=== PROBLEM DETAILS ===
Return every line from the listing where the word "third" occurs.

--- EXTRACTED RECORDS ---

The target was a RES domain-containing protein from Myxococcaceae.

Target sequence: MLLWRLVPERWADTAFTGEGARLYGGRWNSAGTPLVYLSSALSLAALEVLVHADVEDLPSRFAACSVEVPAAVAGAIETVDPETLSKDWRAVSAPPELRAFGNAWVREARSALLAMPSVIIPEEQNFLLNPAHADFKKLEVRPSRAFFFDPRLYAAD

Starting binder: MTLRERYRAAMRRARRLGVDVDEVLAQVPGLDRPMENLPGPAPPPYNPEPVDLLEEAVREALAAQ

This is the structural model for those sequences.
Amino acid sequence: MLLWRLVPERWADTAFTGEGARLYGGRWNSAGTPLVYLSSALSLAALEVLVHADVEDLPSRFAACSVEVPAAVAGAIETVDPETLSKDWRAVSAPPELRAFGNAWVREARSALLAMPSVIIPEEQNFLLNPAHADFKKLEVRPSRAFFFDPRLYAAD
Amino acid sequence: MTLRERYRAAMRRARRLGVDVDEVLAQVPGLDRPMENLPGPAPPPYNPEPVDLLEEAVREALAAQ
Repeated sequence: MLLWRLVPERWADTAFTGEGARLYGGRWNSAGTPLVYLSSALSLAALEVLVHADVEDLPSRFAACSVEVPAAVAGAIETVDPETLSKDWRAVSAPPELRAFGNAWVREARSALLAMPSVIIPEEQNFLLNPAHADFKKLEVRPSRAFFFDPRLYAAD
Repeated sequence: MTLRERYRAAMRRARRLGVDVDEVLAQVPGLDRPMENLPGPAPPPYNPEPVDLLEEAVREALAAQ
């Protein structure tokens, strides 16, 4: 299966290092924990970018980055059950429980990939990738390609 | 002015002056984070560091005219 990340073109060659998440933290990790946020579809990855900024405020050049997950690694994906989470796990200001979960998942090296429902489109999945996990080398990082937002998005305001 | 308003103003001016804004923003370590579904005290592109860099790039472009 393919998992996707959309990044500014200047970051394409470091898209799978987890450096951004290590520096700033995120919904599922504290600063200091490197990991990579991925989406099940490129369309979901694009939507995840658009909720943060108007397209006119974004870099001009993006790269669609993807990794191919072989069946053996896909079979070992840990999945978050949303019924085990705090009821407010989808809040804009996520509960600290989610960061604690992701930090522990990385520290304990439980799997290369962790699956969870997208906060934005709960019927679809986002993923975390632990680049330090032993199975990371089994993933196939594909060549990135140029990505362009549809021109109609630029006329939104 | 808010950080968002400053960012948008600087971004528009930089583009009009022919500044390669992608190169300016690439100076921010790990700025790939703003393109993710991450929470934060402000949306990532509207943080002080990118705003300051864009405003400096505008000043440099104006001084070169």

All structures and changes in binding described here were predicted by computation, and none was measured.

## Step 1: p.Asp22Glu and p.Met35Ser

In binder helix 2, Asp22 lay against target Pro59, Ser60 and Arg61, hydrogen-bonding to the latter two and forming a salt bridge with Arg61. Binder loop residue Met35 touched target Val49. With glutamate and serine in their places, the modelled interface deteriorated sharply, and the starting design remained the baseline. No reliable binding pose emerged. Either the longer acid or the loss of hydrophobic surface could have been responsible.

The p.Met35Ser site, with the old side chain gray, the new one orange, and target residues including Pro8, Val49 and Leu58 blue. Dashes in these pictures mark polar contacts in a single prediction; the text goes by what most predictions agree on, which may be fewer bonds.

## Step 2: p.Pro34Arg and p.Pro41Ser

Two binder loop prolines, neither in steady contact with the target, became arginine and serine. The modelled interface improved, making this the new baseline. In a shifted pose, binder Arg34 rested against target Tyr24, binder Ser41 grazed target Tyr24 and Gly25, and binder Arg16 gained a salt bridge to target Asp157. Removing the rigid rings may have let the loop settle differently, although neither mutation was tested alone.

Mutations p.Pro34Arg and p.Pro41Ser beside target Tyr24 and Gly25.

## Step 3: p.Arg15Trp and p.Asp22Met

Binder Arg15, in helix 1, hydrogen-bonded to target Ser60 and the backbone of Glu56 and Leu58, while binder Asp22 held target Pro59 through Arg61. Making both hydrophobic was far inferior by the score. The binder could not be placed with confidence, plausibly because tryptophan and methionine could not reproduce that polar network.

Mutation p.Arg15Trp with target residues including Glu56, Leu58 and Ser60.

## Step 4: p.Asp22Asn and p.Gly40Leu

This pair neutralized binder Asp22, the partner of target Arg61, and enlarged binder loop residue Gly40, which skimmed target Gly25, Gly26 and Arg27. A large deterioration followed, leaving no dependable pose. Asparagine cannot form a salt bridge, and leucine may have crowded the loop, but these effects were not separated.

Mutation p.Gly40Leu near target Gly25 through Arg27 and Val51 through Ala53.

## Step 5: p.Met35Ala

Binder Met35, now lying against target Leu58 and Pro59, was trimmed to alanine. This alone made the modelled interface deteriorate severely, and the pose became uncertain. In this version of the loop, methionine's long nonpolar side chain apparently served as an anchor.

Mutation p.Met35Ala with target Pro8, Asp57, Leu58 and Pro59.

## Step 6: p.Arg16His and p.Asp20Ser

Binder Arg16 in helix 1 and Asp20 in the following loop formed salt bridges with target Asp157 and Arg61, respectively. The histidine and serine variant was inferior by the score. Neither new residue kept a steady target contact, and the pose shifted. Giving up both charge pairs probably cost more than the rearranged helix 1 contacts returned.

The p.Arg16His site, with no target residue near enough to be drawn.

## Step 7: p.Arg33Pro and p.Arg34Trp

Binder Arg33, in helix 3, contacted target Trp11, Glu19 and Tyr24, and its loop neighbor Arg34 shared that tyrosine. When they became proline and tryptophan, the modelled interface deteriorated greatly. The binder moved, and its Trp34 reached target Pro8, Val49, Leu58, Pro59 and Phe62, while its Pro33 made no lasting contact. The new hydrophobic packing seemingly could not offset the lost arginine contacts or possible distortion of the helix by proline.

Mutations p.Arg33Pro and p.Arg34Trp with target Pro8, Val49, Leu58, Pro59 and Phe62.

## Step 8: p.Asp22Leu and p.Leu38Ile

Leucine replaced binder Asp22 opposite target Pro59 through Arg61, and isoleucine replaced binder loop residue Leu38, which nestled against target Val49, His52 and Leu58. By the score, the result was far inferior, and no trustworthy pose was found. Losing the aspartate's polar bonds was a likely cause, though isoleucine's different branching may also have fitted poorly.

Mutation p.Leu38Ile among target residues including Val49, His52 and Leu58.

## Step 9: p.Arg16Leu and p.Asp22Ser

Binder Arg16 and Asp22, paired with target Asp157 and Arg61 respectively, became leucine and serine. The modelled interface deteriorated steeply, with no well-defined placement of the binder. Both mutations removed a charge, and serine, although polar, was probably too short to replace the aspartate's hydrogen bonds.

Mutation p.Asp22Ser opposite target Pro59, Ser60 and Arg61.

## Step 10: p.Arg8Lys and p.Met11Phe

---
--- EXTRACTED RECORDS ---

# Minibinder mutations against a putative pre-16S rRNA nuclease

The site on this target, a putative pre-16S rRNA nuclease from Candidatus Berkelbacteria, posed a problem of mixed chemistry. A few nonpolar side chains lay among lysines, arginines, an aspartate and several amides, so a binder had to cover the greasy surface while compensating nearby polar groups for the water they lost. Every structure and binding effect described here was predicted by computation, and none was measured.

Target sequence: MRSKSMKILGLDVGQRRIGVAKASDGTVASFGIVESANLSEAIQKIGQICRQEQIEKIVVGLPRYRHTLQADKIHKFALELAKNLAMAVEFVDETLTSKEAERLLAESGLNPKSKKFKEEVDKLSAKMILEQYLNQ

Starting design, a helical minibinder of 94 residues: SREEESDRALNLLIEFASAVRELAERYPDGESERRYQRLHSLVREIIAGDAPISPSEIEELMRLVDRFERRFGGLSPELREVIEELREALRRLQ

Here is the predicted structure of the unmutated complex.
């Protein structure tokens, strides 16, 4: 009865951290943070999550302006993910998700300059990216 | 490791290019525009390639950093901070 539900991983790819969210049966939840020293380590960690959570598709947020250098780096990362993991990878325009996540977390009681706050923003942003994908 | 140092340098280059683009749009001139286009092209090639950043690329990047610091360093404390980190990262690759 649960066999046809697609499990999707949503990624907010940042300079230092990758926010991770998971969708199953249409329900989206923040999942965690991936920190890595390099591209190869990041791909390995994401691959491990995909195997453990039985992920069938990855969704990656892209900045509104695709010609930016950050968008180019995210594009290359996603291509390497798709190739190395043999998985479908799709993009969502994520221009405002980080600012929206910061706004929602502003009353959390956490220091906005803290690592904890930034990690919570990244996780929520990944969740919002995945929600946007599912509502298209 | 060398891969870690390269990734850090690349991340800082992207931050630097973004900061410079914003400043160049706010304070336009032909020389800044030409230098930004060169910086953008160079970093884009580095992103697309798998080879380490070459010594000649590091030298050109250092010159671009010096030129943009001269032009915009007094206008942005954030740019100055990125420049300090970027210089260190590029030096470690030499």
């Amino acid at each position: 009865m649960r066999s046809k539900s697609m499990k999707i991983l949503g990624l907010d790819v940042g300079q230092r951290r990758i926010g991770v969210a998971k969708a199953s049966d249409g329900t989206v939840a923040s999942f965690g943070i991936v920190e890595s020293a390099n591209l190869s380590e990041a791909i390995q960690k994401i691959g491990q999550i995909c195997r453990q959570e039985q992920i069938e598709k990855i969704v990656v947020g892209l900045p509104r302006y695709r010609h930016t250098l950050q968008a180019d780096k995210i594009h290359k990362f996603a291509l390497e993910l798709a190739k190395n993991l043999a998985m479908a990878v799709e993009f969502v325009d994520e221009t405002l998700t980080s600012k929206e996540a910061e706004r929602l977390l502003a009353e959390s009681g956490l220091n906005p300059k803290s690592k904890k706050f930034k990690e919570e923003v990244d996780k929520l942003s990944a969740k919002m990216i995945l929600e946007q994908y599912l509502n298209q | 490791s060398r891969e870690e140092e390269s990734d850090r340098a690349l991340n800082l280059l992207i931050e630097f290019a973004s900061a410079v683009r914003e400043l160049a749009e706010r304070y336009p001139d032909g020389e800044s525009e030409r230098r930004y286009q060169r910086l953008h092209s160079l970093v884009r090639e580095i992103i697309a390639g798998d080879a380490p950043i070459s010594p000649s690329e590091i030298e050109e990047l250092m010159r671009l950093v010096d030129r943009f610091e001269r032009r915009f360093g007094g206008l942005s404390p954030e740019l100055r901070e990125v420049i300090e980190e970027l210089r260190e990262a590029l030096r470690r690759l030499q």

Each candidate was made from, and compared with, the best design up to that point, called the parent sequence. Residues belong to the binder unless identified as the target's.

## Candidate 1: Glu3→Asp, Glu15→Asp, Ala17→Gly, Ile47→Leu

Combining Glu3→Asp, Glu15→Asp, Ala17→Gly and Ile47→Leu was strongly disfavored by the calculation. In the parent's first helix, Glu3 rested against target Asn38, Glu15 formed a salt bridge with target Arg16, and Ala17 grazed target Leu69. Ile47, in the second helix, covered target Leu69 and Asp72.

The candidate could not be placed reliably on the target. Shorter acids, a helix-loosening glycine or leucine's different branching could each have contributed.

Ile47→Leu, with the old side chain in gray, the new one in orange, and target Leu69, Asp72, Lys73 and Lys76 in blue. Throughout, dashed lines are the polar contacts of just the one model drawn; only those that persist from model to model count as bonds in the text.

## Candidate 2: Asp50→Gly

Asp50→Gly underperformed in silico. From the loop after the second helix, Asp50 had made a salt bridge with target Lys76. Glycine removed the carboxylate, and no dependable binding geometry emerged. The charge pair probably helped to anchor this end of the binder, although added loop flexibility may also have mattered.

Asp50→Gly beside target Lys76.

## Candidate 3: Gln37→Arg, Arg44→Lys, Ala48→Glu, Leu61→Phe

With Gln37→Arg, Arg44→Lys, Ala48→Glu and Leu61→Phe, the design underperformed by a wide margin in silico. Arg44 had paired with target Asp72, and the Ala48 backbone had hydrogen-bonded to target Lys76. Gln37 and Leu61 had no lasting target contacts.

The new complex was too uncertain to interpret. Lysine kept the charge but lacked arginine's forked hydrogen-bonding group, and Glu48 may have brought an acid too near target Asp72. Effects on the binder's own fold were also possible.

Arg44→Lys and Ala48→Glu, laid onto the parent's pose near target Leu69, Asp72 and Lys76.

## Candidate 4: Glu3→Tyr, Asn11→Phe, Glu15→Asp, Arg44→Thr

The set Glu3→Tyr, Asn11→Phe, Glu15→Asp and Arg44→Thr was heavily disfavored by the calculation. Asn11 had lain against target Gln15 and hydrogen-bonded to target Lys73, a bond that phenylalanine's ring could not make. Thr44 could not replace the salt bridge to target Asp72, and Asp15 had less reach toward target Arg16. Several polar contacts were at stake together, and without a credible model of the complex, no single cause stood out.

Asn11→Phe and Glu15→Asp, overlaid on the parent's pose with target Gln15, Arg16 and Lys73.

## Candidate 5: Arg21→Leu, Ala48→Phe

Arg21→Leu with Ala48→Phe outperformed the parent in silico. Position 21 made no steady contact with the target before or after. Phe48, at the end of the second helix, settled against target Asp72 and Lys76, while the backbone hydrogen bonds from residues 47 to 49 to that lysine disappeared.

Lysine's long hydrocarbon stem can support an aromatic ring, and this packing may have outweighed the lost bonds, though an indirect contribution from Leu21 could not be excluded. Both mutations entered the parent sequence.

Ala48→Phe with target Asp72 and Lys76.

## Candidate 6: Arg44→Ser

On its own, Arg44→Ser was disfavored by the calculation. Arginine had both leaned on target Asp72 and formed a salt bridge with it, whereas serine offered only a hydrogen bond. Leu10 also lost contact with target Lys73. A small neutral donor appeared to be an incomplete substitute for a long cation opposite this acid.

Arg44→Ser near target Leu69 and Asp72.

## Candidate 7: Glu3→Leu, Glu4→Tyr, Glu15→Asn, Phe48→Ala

---
--- EXTRACTED RECORDS ---

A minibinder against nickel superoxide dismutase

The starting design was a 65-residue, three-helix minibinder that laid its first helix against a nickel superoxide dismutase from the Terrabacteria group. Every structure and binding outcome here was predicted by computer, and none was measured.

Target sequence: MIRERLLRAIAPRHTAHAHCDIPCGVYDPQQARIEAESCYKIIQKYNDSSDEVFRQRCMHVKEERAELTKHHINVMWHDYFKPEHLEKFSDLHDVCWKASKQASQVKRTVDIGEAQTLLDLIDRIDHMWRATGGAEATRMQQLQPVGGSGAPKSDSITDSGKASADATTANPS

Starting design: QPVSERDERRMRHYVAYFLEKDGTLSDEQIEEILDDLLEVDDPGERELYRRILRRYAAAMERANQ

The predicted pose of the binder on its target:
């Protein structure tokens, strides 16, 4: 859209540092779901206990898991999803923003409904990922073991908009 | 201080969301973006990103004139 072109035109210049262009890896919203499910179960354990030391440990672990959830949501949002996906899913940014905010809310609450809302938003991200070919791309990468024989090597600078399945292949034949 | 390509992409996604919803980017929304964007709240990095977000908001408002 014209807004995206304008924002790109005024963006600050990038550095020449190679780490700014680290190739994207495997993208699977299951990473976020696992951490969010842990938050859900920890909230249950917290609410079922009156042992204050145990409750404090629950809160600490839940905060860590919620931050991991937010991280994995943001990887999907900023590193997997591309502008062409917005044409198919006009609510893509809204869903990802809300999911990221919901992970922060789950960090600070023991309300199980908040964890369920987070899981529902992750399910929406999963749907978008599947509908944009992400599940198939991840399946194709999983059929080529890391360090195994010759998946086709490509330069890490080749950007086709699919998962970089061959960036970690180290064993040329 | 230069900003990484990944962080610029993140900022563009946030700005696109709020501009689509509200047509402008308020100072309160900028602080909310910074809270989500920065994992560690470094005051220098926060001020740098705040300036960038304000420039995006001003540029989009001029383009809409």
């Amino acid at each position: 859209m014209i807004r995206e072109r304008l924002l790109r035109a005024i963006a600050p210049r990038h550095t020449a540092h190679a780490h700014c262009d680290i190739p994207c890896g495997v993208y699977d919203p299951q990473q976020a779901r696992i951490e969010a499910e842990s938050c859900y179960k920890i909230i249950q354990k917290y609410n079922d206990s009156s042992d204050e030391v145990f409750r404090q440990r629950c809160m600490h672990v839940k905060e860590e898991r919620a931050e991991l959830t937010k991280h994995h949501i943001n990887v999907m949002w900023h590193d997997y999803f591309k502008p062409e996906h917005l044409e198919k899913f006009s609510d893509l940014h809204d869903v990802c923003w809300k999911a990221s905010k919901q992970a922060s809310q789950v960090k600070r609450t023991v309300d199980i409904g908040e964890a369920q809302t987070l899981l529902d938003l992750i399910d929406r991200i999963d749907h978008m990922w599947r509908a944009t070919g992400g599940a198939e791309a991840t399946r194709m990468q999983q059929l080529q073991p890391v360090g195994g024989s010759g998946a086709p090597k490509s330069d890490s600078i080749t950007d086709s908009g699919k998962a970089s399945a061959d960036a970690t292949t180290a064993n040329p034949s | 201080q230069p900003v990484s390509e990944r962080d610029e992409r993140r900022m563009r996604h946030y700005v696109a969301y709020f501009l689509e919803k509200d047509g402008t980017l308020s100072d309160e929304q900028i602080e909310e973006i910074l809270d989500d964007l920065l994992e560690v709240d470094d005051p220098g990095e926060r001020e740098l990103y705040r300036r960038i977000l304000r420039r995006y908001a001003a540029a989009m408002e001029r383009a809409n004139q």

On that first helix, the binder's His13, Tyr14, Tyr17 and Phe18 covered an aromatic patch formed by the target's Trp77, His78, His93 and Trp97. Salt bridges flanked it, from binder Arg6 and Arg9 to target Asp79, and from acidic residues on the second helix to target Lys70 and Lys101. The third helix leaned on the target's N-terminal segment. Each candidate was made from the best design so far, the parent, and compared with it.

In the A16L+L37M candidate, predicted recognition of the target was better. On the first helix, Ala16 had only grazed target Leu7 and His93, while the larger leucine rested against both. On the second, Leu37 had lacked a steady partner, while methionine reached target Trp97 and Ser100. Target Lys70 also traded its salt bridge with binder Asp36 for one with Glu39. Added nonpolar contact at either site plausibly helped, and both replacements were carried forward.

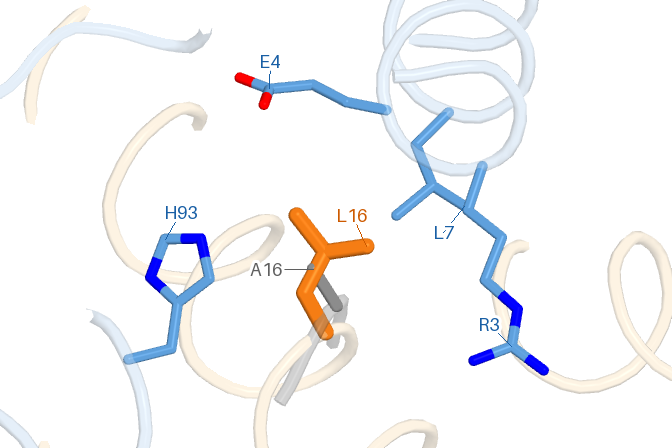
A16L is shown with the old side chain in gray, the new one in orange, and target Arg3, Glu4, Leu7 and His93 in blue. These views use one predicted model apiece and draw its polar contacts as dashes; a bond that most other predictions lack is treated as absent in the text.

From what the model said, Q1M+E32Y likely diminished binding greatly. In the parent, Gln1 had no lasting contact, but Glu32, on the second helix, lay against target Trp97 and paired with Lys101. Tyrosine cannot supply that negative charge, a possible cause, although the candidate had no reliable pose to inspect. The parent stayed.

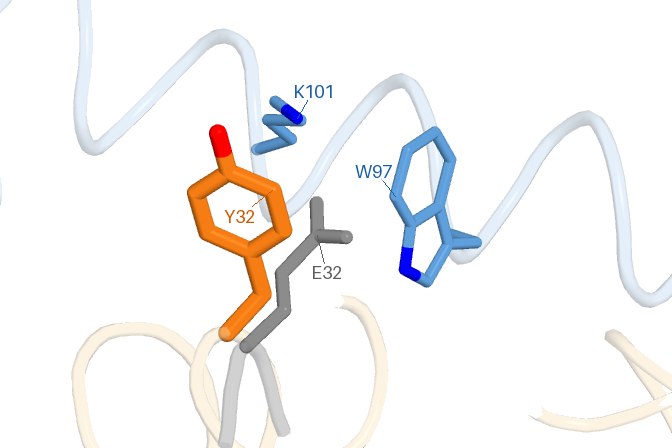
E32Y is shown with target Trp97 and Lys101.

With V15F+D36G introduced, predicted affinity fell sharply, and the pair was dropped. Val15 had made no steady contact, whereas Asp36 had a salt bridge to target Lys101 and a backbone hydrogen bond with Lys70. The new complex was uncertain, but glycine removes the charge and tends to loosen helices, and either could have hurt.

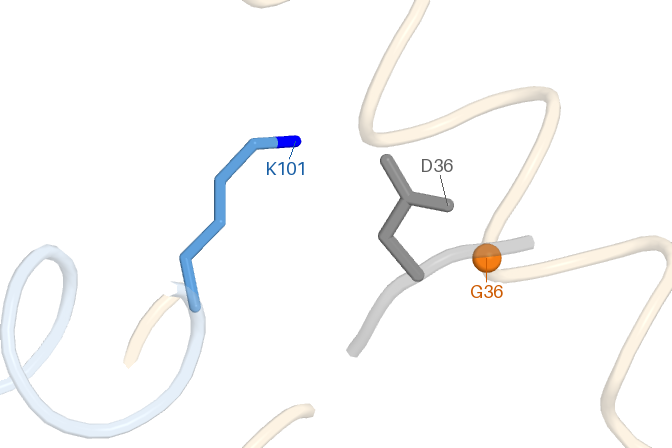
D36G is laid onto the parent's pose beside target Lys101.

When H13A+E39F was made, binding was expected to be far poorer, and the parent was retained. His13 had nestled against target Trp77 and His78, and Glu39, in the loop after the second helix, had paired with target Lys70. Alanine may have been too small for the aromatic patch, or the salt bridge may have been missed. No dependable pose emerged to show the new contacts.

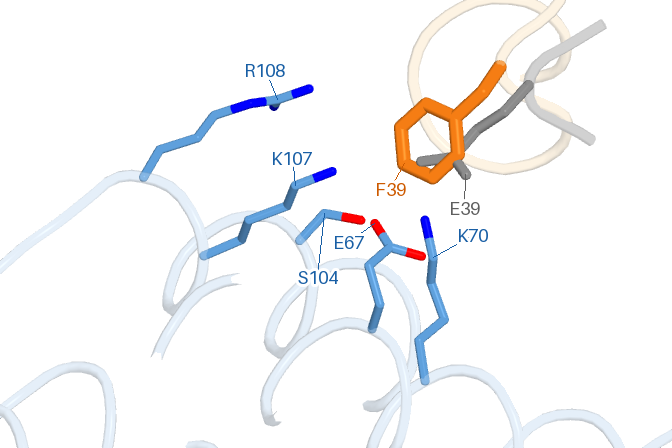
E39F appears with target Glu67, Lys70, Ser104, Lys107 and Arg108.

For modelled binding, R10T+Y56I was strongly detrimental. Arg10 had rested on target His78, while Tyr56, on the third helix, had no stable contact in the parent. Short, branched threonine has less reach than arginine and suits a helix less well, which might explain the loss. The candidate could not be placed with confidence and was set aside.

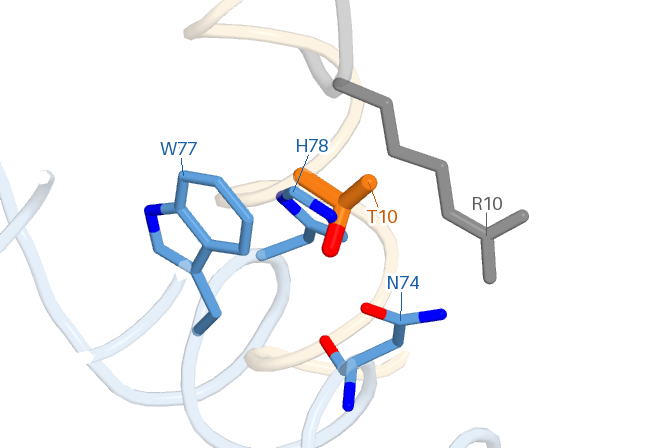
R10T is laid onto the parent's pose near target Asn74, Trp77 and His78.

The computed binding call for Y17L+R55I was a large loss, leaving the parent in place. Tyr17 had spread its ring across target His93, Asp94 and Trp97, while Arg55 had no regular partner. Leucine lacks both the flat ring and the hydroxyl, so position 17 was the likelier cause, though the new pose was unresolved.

---

=== TASK SOLUTION ===
On that first helix, the binder's His13, Tyr14, Tyr17 and Phe18 covered an aromatic patch formed by the target's Trp77, His78, His93 and Trp97. Salt bridges flanked it, from binder Arg6 and Arg9 to target Asp79, and from acidic residues on the second helix to target Lys70 and Lys101. The third helix leaned on the target's N-terminal segment. Each candidate was made from the best design so far, the parent, and compared with it.
For modelled binding, R10T+Y56I was strongly detrimental. Arg10 had rested on target His78, while Tyr56, on the third helix, had no stable contact in the parent. Short, branched threonine has less reach than arginine and suits a helix less well, which might explain the loss. The candidate could not be placed with confidence and was set aside.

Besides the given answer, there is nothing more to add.